Friday, November 23, 2007

What Keats meant

John Keats wrote these famous lines in his poem, “Ode on a Grecian Urn”.

"Beauty is truth, truth beauty," - that is all
Ye know on earth, and all ye need to know.”

As per the Wikipedia entry, , there has been much speculation over the meaning of the famous Ode, due to uncertainty over where the punctuation is placed. It is not clear, whether the last lines are spoken by the urn, or representative of the poet's view. Also, it may be that only "Beauty is truth, truth beauty" is spoken, and the rest is the poet's comment.
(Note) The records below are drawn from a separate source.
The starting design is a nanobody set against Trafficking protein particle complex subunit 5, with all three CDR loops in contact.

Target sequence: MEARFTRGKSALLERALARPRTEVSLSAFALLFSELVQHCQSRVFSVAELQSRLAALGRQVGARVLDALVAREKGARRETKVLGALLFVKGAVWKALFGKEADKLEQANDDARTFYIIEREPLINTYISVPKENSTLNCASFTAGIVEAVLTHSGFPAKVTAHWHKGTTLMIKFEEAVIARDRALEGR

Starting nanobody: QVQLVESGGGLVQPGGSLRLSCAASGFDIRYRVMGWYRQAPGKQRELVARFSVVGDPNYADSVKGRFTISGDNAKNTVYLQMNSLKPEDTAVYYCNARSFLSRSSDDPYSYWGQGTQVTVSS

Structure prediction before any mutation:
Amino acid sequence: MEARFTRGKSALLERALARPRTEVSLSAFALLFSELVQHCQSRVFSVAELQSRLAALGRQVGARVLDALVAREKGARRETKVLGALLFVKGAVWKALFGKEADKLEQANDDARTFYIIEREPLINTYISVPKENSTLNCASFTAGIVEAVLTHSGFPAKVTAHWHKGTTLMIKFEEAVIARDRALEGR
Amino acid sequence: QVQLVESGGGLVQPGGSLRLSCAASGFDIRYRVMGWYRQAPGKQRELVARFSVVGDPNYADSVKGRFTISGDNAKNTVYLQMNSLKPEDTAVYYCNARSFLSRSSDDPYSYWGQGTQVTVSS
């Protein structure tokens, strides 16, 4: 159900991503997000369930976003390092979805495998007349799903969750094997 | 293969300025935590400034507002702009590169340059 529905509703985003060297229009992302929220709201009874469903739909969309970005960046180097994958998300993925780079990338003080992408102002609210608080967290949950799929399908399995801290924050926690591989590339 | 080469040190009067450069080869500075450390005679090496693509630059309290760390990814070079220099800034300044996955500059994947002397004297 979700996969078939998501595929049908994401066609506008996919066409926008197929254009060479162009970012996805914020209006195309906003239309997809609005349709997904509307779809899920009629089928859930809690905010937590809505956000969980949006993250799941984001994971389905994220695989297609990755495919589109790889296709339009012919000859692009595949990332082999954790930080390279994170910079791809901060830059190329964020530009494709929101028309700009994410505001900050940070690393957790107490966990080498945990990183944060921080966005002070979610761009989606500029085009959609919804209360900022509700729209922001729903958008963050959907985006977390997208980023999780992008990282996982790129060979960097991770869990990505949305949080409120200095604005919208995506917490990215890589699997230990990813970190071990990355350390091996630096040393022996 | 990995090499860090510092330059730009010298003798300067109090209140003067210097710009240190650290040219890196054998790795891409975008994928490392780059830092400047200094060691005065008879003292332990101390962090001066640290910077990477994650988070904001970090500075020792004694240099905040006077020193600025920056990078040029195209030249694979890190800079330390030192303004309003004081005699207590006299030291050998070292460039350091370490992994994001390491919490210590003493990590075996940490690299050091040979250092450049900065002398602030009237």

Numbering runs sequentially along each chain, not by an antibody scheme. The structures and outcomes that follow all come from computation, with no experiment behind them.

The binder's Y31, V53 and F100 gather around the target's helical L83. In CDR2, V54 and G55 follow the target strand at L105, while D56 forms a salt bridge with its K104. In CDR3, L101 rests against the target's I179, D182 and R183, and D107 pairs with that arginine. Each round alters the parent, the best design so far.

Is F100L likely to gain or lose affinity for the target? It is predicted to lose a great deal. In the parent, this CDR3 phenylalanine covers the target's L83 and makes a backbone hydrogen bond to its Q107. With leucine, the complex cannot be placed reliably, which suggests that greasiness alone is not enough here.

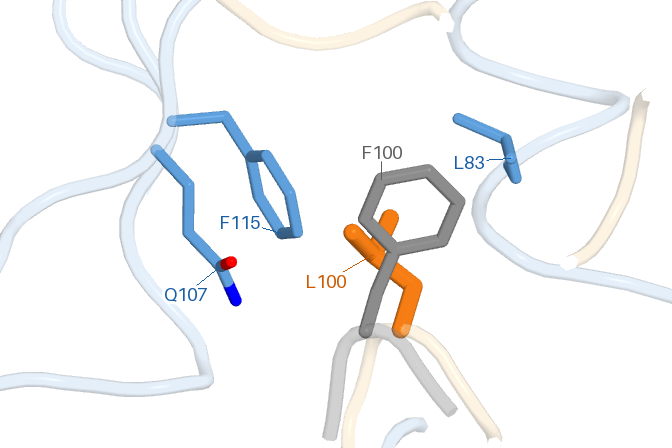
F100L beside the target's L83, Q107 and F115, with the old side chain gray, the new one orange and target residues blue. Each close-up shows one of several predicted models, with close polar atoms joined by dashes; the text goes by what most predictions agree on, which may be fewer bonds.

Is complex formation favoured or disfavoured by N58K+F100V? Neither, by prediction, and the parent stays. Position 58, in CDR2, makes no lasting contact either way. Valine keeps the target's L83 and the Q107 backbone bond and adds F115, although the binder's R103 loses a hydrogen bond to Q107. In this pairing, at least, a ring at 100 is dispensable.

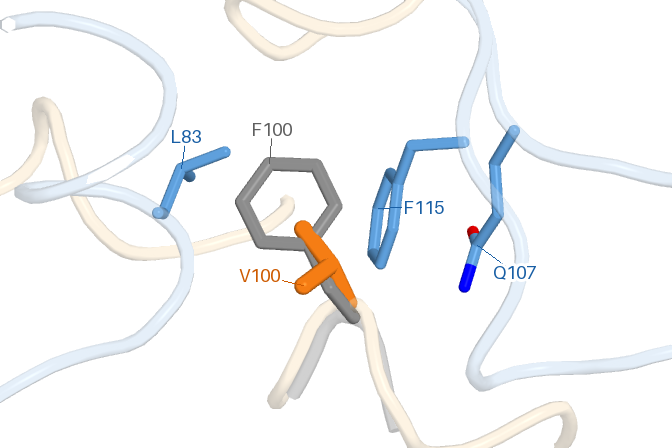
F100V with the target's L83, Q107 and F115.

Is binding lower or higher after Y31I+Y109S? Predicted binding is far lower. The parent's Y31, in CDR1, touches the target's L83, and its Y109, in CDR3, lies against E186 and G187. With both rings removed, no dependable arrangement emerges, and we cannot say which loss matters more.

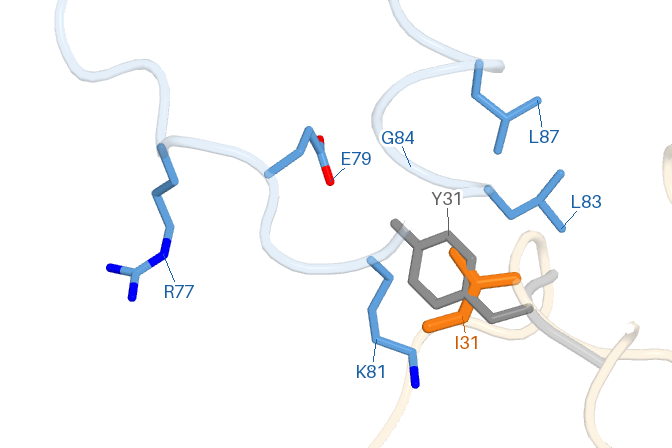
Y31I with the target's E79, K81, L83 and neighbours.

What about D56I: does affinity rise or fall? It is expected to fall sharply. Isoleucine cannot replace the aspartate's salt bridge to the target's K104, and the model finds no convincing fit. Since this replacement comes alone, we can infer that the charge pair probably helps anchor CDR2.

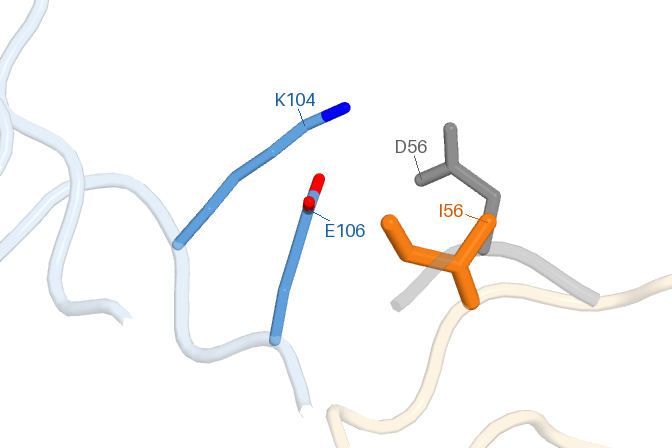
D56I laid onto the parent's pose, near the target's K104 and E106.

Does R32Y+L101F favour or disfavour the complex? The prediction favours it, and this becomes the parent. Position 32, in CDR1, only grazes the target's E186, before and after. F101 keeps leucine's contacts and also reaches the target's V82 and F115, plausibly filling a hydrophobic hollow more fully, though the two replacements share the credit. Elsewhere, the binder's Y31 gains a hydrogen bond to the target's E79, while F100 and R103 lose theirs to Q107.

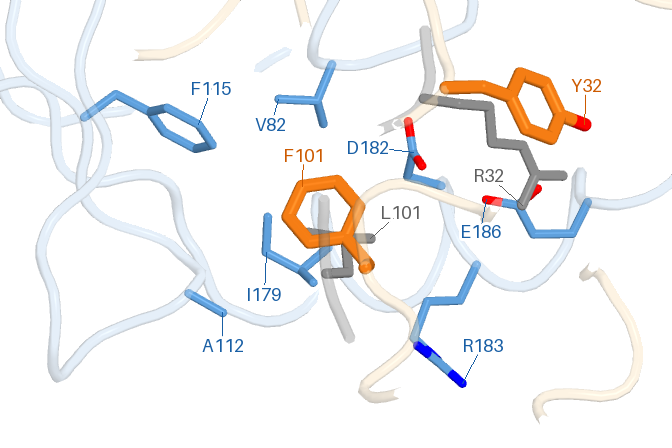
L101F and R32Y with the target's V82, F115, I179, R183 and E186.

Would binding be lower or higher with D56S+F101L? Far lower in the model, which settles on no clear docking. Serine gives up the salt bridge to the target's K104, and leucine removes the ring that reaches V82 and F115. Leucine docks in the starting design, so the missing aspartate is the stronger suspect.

Nobody is sure.

At last I have discovered what Keats meant .

This Keats character was one of those rare westerners who could read and write Chinese as well as Tamil.

Now, due to a linguistic coincidence, the Chinese word for beauty is ‘mei’, which in Tamil happens to mean “truth”.

So, Keats, in that convoluted manner typical of poets was trying to say that beauty in Chinese was truth in Tamil.
That is all ye need to know . Now run. ( "Run" in Tamil is "odu", which is what Keats wrotu.)

4 comments:

Usha said...

sure. and he did not even have to say "now run" because once, like you, they understood the poet's intent, they would have runnu ( with pinnagal on pidari)
Hehe

Shruthi said...

:D

Anonymous said...

Heh. Odu on a Grecian Urn? A poem written for lilliputians?

Raj said...

usha : :)

shruthi : thanks. Is that D part of the smiley series?

Dijo : Or, maybe the Grecian urn was very large.